Age-related frailty, directly speaking, is how we physically start to decline as we get older. We become weaker, more susceptible to physical injury and disease, and more prone to stress brought on by environmental factors such as extreme heat and extreme cold. Eventually, time catches up with us, and we die.

Scientists have been looking for a modern “fountain of youth” that can delay or even reverse age-related frailty for quite some time. A group of researchers thinks they have found it in the form of mesenchymal stem cells (MSCs).

Human trials at the University of Miami Miller School Of Medicine have had some promising results/

What are mesenchymal stem cells?

Mesenchymal Stem Cells are derived from bone marrow. MSCs can create several types of cells that make up skeletal tissue, including bone, cartilage, and fat. Previous research has explored the use of MSCs in the treatment of diseased of those tissues. The University of Miami Miller School of Medicine study involved the extraction of mesenchymal stem cells from younger donors and their injection into groups of test subjects with an average age of 76.

What were the results of the first human trials?

In the Phase 1 trial, 15 frail patients were infused with a single dose of MSCs.

Six months later the subjects not only demonstrated no ill effects but also a marked improvement in their quality of life, physical fitness, and tumor necrosis factors in which the body naturally destroys tumors. The Phase 2 trial was a double blind test with a placebo group and showed similar effects for the patients who received the MSC treatments.

What happens next?

The researchers now plan to proceed with the Phase 2B trial that will involve 120 patients at 10 locations. The Phase 3 trial will be the more extensive, finalized test that has to take place before final FDA approval and the introduction of the treatment into a clinical setting.

The introduction of a treatment that reverses age-related frailty will have effects that cannot be overestimated.
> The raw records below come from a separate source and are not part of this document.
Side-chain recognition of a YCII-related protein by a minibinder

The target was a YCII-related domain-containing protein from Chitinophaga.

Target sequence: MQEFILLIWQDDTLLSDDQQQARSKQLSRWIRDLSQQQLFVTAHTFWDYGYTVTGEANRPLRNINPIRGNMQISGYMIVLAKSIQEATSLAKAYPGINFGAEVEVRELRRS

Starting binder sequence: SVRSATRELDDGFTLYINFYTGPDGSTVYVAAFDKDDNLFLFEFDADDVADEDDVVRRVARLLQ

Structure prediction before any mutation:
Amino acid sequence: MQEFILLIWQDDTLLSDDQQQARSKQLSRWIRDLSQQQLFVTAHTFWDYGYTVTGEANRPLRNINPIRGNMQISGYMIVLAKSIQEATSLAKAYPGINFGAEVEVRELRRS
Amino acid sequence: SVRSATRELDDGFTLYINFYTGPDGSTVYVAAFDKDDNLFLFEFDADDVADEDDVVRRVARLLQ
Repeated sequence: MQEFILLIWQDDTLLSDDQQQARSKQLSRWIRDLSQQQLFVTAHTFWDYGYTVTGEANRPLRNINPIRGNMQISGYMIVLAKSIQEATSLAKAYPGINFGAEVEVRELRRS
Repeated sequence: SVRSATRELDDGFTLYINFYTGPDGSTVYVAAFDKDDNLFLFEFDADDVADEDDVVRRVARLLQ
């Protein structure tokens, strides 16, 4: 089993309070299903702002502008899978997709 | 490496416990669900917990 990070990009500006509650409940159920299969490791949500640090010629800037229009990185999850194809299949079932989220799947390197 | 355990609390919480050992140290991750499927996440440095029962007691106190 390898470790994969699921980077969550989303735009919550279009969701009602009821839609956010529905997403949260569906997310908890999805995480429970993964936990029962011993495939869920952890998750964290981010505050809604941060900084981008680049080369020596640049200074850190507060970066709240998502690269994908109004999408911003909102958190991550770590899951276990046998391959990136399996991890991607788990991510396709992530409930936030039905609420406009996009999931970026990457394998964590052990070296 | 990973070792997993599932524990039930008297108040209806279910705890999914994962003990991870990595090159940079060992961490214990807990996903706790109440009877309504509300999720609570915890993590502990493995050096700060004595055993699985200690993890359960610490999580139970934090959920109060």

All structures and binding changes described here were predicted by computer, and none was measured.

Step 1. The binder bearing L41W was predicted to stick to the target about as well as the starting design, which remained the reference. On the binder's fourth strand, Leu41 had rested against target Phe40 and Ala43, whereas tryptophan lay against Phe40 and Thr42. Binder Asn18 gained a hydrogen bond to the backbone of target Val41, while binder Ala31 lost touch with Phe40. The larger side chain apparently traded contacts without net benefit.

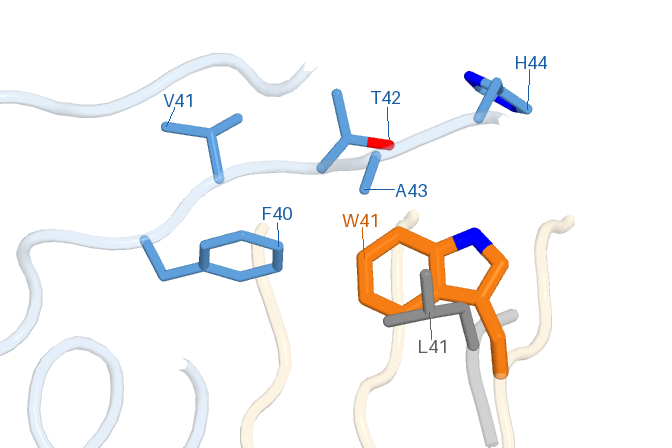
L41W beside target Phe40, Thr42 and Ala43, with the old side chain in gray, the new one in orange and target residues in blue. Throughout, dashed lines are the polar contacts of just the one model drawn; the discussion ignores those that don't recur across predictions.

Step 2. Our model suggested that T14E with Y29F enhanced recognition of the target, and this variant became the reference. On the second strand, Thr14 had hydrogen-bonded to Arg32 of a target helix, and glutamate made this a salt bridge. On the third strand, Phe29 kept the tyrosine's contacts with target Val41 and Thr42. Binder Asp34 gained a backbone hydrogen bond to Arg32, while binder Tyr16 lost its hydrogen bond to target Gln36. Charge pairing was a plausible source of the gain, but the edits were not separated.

Particularly in the developed world, the prospect of an aging population that will need care has been a daunting one. More people will need to be moved to assisted living facilities and will have to undergo treatments as diseases associated with age begin to strike. If an infusion of MSCs can stave off physical decline as lifespans continue to expand, the savings in health care costs not to mention the increase of what many called “healthspan” will be of enormous benefit. The plea, as someone once said, can be expressed as, “Faster, please.”